Bill and Barbara return to the school, discovering mugshots of a young Bill arrested. This shocks Sarah and Teenie (Bella Thorne), who were unaware of their father's young life. Before a debate, Bill apologizes to Margie for his treatment, but is disappointed when Ben does not show up. At the debate, Colburn uses the mugshots to speak badly of Bill. Bill acknowledges his past, but uses his speech to ask for help for similar Lost Boys, hoping they can get a better life than his past. Later, Bill is informed that he won the nomination. However, he is visited by Marilyn, who discovered that Bill talked badly of her to Tommy, but promises to be part of the casino. Bill is also told by Sarah that Ben chose to leave with Lois, devastating him and Barbara.

==Production==
===Development===
The episode was written by co-producer Seth Greenland, and directed by David Petrarca.

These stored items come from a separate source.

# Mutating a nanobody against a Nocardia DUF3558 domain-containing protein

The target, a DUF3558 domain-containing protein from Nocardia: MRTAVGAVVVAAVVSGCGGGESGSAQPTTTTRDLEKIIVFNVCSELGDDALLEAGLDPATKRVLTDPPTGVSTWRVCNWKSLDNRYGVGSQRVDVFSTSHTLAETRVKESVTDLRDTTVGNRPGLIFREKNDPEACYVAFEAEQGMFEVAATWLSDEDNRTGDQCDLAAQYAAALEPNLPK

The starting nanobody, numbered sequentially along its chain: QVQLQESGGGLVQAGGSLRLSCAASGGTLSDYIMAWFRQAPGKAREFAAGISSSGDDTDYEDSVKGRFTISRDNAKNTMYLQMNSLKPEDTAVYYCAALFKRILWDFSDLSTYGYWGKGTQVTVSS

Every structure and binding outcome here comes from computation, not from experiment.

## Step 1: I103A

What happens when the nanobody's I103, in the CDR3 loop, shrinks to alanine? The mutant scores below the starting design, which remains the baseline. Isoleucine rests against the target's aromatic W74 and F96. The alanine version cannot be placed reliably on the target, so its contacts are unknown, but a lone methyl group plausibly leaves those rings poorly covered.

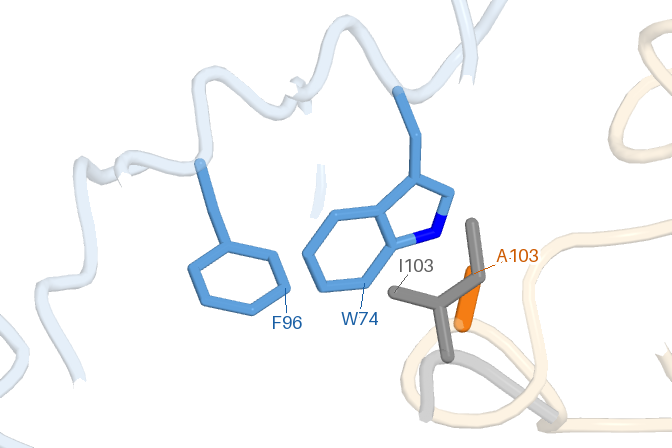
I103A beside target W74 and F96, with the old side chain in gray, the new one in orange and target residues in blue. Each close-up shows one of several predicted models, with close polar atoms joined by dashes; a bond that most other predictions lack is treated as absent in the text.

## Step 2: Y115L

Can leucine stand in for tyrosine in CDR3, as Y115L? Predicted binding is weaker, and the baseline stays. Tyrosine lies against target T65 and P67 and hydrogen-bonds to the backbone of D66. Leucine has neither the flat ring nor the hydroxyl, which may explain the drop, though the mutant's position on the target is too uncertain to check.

This was Greenland's first writing credit, and Petrarca's second directing credit.

==Reception==
===Viewers===
In its original American broadcast, "Sins of the Father" was seen by an estimated 1.31 million household viewers with a 0.6/1 in the 18–49 demographics. This means that 0.6 percent of all households with televisions watched the episode, while 1 percent of all of those watching television at the time of the broadcast watched it. This was a 14% decrease in viewership from the previous episode, which was seen by an estimated 1.52 million household viewers with a 0.7/2 in the 18–49 demographics.

===Critical reviews===
"Sins of the Father" received mixed reviews from critics. Amelie Gillette of The A.V. Club gave the episode a "C+" grade and wrote, "This week's episode didn't venture into Juniper Creek, Sarah's marriage and sundry subplots, JJ's machinations and at-home biopsy services, or Dale & Alby's grape jelly exchanges. Instead it was centered on the Henricksons' rangy immediate family — a narrowing of focus that is usually welcome in a rangy show like Big Love. Except this episode zeroed in mainly on Bill and his beyond moronic run for state senate, so there was a lot left to be desired."

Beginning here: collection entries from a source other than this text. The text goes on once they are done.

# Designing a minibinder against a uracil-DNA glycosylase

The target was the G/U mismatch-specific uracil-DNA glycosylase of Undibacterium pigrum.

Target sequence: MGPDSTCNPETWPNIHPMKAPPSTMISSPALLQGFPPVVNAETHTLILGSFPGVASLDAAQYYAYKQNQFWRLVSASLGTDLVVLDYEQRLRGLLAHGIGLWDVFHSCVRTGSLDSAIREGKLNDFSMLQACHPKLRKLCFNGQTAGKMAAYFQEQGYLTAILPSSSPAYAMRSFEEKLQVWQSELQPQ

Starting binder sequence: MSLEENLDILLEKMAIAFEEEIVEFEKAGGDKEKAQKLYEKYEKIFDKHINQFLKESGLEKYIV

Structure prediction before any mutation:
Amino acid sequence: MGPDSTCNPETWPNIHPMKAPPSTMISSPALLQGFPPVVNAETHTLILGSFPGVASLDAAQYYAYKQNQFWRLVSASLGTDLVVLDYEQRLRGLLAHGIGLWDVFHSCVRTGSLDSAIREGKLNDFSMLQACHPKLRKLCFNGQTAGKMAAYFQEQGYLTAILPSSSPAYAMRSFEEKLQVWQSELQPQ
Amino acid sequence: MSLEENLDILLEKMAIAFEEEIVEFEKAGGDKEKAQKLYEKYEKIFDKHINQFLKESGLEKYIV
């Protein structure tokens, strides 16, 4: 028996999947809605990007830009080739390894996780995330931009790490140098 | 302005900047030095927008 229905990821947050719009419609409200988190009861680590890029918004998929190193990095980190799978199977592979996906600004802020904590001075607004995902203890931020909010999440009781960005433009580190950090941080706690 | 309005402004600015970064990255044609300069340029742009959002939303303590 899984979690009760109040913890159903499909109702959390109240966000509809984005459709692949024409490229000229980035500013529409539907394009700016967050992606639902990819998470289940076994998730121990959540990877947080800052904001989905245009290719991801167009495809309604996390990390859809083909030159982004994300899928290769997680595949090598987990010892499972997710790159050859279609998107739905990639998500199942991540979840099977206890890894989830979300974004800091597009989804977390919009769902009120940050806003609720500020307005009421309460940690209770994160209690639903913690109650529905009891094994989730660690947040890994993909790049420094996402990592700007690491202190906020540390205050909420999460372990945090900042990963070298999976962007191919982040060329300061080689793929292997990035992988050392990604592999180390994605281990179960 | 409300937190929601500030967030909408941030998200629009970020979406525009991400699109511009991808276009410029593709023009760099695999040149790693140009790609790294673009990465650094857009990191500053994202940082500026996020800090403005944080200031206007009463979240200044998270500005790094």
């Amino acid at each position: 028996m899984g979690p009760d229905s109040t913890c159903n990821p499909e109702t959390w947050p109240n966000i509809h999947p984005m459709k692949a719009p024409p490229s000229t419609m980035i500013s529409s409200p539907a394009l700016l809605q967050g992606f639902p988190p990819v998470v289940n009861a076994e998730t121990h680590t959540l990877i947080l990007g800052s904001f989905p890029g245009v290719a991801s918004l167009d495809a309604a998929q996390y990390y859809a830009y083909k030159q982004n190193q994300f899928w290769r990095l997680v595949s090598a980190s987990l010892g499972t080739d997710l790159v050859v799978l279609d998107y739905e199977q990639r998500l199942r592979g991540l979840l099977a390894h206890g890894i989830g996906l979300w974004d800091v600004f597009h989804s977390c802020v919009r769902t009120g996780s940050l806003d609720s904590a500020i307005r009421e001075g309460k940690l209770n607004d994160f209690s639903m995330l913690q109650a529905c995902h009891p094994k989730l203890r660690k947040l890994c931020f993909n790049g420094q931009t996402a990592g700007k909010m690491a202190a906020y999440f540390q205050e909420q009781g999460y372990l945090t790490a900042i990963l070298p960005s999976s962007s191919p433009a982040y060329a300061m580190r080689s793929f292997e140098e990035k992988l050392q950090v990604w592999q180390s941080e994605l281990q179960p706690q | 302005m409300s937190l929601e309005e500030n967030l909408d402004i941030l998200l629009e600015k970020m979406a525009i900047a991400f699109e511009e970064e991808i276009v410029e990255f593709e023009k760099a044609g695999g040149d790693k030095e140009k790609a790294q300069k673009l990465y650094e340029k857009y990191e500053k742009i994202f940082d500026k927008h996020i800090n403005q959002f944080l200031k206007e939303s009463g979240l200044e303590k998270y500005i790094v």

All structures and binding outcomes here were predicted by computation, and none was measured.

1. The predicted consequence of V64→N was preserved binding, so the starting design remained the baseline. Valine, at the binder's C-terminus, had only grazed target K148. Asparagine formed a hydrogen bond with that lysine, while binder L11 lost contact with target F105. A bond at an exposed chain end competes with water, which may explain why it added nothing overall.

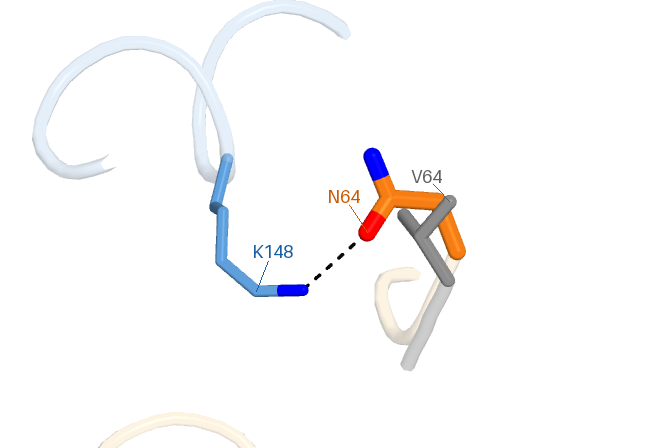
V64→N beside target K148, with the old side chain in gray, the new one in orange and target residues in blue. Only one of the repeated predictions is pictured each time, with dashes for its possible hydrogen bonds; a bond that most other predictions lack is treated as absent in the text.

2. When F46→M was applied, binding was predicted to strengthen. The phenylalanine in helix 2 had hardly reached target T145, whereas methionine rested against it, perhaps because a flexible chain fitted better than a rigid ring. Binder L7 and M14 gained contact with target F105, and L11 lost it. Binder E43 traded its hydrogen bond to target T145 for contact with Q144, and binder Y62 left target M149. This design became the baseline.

Nick Catucci of Vulture wrote, "So, at what point does Bill pinch Christopher's nose shut, letting him choke to death, after their SUV goes off the road? And is the official reminder that Bill is a Republican, and not some successful polyamorous bohemian like we wish we were, supposed to help clue us blue-staters in to the fact that he is a bad, bad man? Because we're feeling kind of over Bill." Allyssa Lee of Los Angeles Times wrote, "Can you believe we're already more than halfway through the season, Big Love fans? And this episode, appropriately titled “Sins of the Father,” brought it all back to Bill: His lost-boy past, his current state as a husband and a father and so-called reformer, and whether he was doomed to repeat his father's transgressions by banishing his own son."

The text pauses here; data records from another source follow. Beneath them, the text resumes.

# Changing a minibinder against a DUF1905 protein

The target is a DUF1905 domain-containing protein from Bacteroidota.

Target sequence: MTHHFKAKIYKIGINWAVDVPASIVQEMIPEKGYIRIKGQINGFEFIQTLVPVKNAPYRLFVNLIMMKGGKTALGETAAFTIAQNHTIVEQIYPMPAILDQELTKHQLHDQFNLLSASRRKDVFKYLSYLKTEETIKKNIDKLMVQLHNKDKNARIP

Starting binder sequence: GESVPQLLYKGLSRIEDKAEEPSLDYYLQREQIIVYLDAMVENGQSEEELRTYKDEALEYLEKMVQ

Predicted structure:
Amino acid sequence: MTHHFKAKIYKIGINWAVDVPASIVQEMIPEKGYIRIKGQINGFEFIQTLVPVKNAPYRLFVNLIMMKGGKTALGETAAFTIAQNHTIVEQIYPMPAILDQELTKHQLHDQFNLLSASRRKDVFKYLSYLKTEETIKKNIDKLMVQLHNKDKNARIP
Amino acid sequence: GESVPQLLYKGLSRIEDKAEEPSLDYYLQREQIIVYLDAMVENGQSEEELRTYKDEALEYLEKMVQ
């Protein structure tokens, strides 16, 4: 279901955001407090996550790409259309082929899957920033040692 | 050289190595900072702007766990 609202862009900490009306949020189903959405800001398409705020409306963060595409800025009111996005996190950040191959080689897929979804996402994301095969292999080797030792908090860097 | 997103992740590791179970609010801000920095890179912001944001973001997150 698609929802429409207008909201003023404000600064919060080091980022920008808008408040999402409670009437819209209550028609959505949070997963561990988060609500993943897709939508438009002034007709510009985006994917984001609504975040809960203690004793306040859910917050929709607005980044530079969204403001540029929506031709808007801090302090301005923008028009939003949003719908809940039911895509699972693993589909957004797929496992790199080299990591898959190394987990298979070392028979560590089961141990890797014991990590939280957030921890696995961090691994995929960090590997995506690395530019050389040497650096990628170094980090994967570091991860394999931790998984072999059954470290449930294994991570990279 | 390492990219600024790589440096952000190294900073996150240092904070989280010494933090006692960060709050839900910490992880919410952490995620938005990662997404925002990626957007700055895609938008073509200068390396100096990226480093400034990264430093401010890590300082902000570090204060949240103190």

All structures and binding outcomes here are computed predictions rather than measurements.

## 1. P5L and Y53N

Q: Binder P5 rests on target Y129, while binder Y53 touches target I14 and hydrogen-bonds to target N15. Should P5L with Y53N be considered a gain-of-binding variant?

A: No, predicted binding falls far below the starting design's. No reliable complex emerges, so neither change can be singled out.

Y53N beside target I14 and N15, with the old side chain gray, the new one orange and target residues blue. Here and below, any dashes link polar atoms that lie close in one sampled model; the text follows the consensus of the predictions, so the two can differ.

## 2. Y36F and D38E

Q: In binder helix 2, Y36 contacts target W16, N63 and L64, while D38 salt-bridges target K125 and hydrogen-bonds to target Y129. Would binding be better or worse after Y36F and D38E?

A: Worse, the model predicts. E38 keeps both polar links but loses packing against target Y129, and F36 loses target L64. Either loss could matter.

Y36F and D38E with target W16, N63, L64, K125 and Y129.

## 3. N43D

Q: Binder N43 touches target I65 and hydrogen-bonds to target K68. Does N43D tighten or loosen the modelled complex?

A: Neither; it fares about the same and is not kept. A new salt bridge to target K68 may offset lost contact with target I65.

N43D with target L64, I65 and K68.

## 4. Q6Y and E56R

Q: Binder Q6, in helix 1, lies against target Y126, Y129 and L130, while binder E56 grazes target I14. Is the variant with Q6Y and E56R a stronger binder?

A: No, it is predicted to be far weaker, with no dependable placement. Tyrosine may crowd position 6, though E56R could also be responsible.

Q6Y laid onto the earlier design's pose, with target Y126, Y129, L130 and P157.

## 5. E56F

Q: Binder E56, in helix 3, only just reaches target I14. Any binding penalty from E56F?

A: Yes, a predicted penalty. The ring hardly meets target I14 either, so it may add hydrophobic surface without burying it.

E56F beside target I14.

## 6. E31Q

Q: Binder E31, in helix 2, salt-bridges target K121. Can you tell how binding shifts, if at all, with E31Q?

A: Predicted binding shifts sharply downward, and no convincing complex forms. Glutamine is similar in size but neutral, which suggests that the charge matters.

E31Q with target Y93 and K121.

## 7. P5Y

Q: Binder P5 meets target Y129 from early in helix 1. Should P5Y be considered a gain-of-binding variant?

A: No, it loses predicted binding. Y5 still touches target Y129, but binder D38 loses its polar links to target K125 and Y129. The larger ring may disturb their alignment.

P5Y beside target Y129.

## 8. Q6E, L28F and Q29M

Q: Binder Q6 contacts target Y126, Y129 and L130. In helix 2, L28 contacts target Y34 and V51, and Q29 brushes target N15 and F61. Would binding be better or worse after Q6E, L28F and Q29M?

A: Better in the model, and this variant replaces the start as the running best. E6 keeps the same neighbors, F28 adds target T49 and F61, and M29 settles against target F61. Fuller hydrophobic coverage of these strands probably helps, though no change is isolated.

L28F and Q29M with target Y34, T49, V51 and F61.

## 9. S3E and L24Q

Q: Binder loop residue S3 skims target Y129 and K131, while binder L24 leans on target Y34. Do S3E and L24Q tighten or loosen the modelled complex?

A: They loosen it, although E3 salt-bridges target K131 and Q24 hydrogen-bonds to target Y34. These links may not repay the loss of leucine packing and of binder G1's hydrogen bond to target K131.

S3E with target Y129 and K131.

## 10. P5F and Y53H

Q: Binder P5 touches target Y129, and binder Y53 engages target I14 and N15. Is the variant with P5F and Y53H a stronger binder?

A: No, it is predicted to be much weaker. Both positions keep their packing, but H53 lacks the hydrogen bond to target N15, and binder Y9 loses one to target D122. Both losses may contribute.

TV Fanatic gave the episode a 4.5 star rating out of 5 and wrote, "Big Love makes us feel as if we are on a speeding train that is going over 450 mph - without brakes. Only one thought keeps playing out in our minds: How will this end? Only tragically, we imagine." Mark Blankenship of HuffPost wrote, "I love this show? And I look forward to it? But this episode is not my favorite. Even though they drop Alby and Adaleen and Ghost Prophet and Wanda's CukooBananaPants Revue for a week, the writers still shove too much story in a tiny, tiny hour. Massive developments flicker by in a second, barely registering before they make way for the next crisis, and because there are so many big events, there's no sense of pacing or focus. It's just one heart attack after another."

David Petrarca submitted this episode for consideration for Outstanding Directing for a Drama Series at the 62nd Primetime Emmy Awards.